### [SUPPLIED ENTRIES]
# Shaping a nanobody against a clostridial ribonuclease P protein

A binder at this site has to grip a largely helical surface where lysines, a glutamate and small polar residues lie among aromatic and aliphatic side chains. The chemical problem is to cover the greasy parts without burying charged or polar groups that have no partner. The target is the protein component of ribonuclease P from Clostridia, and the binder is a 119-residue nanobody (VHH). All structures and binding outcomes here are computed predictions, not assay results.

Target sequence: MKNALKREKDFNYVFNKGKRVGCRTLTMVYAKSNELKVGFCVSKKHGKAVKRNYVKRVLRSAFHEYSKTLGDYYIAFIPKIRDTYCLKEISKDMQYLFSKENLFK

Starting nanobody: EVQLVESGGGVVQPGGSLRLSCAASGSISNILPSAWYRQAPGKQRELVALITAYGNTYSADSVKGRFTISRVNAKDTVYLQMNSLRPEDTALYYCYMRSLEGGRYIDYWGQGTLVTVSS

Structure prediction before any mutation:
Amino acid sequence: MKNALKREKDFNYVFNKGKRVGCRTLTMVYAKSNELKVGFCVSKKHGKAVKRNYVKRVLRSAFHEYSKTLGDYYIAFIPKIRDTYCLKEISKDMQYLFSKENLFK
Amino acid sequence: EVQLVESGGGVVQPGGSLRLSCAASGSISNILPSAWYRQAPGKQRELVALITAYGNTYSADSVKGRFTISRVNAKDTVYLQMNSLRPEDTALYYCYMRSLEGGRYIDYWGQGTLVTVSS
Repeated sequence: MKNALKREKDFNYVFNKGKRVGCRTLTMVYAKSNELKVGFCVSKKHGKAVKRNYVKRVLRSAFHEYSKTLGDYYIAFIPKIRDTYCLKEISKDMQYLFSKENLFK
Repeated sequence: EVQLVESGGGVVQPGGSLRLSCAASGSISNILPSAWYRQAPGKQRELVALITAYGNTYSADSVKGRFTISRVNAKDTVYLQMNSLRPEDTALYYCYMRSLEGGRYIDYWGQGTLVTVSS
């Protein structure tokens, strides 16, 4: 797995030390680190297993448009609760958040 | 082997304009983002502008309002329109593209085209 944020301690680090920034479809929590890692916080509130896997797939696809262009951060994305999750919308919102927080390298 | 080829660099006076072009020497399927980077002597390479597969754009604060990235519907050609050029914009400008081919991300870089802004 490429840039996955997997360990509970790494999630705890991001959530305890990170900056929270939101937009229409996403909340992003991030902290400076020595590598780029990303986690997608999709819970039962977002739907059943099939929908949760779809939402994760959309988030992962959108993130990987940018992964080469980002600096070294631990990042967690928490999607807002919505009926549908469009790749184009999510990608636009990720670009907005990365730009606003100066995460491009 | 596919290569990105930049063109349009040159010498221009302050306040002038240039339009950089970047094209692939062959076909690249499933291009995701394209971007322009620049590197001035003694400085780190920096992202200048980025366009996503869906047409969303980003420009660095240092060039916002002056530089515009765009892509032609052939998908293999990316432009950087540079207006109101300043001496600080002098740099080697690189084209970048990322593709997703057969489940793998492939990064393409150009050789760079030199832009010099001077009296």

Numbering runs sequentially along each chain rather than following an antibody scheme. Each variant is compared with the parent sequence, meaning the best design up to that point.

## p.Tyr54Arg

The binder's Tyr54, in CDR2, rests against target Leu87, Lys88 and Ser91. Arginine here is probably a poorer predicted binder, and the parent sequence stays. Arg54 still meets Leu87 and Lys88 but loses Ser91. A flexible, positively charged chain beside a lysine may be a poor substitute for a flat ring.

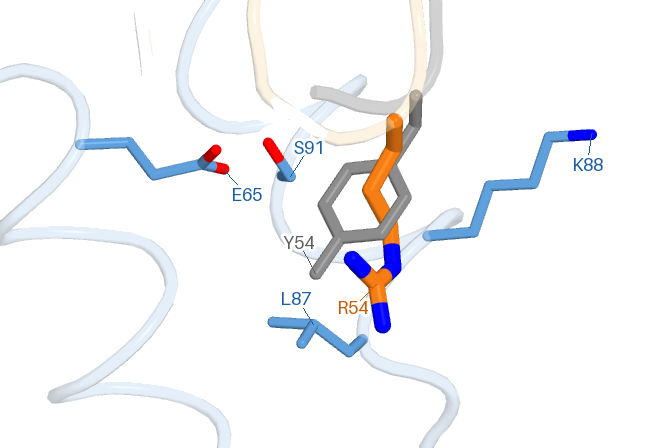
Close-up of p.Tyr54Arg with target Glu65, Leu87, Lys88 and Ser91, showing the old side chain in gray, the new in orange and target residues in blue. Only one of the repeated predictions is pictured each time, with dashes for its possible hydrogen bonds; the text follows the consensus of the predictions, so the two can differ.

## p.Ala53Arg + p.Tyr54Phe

### [EXERCISE]
Copy out all lines of the listing above that include "ribonuclease".

### [EXERCISE OUTPUT]
# Shaping a nanobody against a clostridial ribonuclease P protein
A binder at this site has to grip a largely helical surface where lysines, a glutamate and small polar residues lie among aromatic and aliphatic side chains. The chemical problem is to cover the greasy parts without burying charged or polar groups that have no partner. The target is the protein component of ribonuclease P from Clostridia, and the binder is a 119-residue nanobody (VHH). All structures and binding outcomes here are computed predictions, not assay results.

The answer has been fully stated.